Let’s consider two tables: the Happiness Report 2022 dataset and the World Bank’s GDP per capita dataset. We want to join these tables in the country name column, but we noticed that the country names don’t match exactly.
import pandas as pd
df = pd.read_csv(
"https://raw.githubusercontent.com/skrub-data/datasets/master/data/Happiness_report_2022.csv",
thousands=",",
)
df = df[["Country", "Happiness score"]]
from skrub.datasets import fetch_world_bank_indicator
gdppc = fetch_world_bank_indicator(indicator_id="NY.GDP.PCAP.CD").X
Let’s take a look at the last few rows of each table to see the non-exact matching entries:
print(df.sort_values(by="Country").tail(6))
Country Happiness score
107 Venezuela 4925.0
76 Vietnam 5485.0
131 Yemen* 4197.0
136 Zambia 3760.0
143 Zimbabwe 2995.0
146 xx NaN
print(gdppc.sort_values(by="Country Name").tail(5))
Country Name GDP per capita (current US$)
193 West Bank and Gaza 3789.327966
255 World 12647.480789
258 Yemen, Rep. 701.714878
260 Zambia 1487.907764
261 Zimbabwe 1266.996031
Introducing Skrub’s fuzzy_join()
Skrub’s fuzzy_join()
function is designed to handle non-exact matching entries by performing a fuzzy match between the join key columns. This allows you to join tables even when the join keys don’t match exactly.

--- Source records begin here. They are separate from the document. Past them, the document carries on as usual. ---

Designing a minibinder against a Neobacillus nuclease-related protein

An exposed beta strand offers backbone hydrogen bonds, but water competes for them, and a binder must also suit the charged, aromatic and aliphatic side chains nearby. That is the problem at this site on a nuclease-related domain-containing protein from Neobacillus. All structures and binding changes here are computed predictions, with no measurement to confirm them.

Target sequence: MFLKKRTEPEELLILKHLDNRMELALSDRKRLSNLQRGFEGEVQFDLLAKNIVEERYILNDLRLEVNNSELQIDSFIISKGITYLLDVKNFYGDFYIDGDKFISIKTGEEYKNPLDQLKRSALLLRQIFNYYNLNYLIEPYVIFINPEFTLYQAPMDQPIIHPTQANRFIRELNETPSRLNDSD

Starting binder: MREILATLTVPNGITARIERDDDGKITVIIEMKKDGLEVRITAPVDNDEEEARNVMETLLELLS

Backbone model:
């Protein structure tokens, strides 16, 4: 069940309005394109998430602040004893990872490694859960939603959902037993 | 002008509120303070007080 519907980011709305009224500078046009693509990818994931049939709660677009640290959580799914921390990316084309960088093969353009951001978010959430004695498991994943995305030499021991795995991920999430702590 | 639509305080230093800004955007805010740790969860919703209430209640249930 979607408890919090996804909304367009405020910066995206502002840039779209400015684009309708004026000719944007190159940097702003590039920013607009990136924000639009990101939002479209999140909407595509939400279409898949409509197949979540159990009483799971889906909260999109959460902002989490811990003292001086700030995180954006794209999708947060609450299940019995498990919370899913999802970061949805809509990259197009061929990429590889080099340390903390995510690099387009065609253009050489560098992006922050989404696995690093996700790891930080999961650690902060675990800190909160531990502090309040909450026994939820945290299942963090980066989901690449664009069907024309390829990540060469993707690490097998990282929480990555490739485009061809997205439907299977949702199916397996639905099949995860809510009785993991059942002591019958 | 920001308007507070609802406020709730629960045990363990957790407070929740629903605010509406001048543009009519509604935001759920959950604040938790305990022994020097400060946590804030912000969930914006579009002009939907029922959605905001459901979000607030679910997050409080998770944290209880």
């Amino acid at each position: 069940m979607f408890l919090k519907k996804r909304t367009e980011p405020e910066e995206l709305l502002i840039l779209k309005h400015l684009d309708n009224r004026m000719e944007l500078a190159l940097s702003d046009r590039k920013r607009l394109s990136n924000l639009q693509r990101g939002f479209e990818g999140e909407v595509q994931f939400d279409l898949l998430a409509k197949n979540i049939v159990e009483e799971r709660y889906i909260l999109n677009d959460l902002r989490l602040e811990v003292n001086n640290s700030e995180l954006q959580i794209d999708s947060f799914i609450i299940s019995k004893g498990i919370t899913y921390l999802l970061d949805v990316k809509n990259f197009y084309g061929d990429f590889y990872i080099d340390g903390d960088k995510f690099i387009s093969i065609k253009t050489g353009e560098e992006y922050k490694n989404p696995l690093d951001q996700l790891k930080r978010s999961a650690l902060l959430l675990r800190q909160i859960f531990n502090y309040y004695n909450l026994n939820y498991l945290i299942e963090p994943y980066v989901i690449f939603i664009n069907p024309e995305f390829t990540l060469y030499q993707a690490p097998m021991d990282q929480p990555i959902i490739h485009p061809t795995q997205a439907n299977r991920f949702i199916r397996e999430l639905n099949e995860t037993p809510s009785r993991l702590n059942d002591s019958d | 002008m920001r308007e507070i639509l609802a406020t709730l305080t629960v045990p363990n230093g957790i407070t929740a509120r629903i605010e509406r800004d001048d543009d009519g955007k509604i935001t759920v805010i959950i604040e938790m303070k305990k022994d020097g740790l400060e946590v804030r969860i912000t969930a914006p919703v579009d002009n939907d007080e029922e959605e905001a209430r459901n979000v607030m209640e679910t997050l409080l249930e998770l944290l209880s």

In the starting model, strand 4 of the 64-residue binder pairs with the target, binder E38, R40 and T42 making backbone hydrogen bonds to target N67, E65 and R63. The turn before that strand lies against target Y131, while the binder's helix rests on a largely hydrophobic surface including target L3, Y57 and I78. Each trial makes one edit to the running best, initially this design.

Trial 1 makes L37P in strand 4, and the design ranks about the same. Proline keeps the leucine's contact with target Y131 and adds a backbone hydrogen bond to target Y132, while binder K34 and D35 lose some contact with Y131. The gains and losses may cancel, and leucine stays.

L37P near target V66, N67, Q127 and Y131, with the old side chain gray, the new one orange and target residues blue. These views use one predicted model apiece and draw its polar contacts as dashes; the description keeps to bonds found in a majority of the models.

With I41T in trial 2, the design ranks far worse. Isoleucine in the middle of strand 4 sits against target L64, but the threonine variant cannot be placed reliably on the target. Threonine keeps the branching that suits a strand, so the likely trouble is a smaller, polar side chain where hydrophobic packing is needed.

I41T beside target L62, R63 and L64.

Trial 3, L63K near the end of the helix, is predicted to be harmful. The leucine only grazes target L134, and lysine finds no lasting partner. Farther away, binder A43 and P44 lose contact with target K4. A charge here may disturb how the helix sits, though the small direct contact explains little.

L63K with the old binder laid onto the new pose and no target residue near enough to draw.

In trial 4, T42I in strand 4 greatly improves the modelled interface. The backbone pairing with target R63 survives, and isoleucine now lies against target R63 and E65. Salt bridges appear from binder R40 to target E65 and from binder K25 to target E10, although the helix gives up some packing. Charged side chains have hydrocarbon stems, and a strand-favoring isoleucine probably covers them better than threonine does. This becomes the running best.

Now, let’s use Skrub’s fuzzy_join()
function to join the two tables on the country name column:
from skrub import fuzzy_join
df1 = fuzzy_join(
df, # our table to join
gdppc, # the table to join with
left_on="Country", # the first join key column
right_on="Country Name", # the second join key column
return_score=True,
)
print(df1[['Country', 'Country Name', "matching_score"]].tail(20))
Country Country Name matching_score
127 Madagascar* Madagascar 0.795045
128 Egypt Egypt, Arab Rep. 0.654033
129 Chad* Chad 0.683373
130 Ethiopia Ethiopia 1.000000
131 Yemen* Yemen, Rep. 0.653668
132 Mauritania* Mauritania 0.810736
133 Jordan Jordan 1.000000
134 Togo Togo 1.000000
135 India India 1.000000
136 Zambia Zambia 1.000000
137 Malawi Malawi 1.000000
138 Tanzania Tanzania 1.000000
139 Sierra Leone Sierra Leone 1.000000
140 Lesotho* Lesotho 0.755238
141 Botswana* Botswana 0.795825
142 Rwanda* Rwanda 0.754604
143 Zimbabwe Zimbabwe 1.000000
144 Lebanon Lebanon 1.000000
145 Afghanistan Afghanistan 1.000000
146 xx East Asia & Pacific (excluding high income) 0.500000
The resulting table shows the joined data with a matching score indicating the similarity between the join key values.
By using Skrub’s fuzzy_join()
function, we can effectively join tables with non-exact matching entries and perform analysis on the combined data.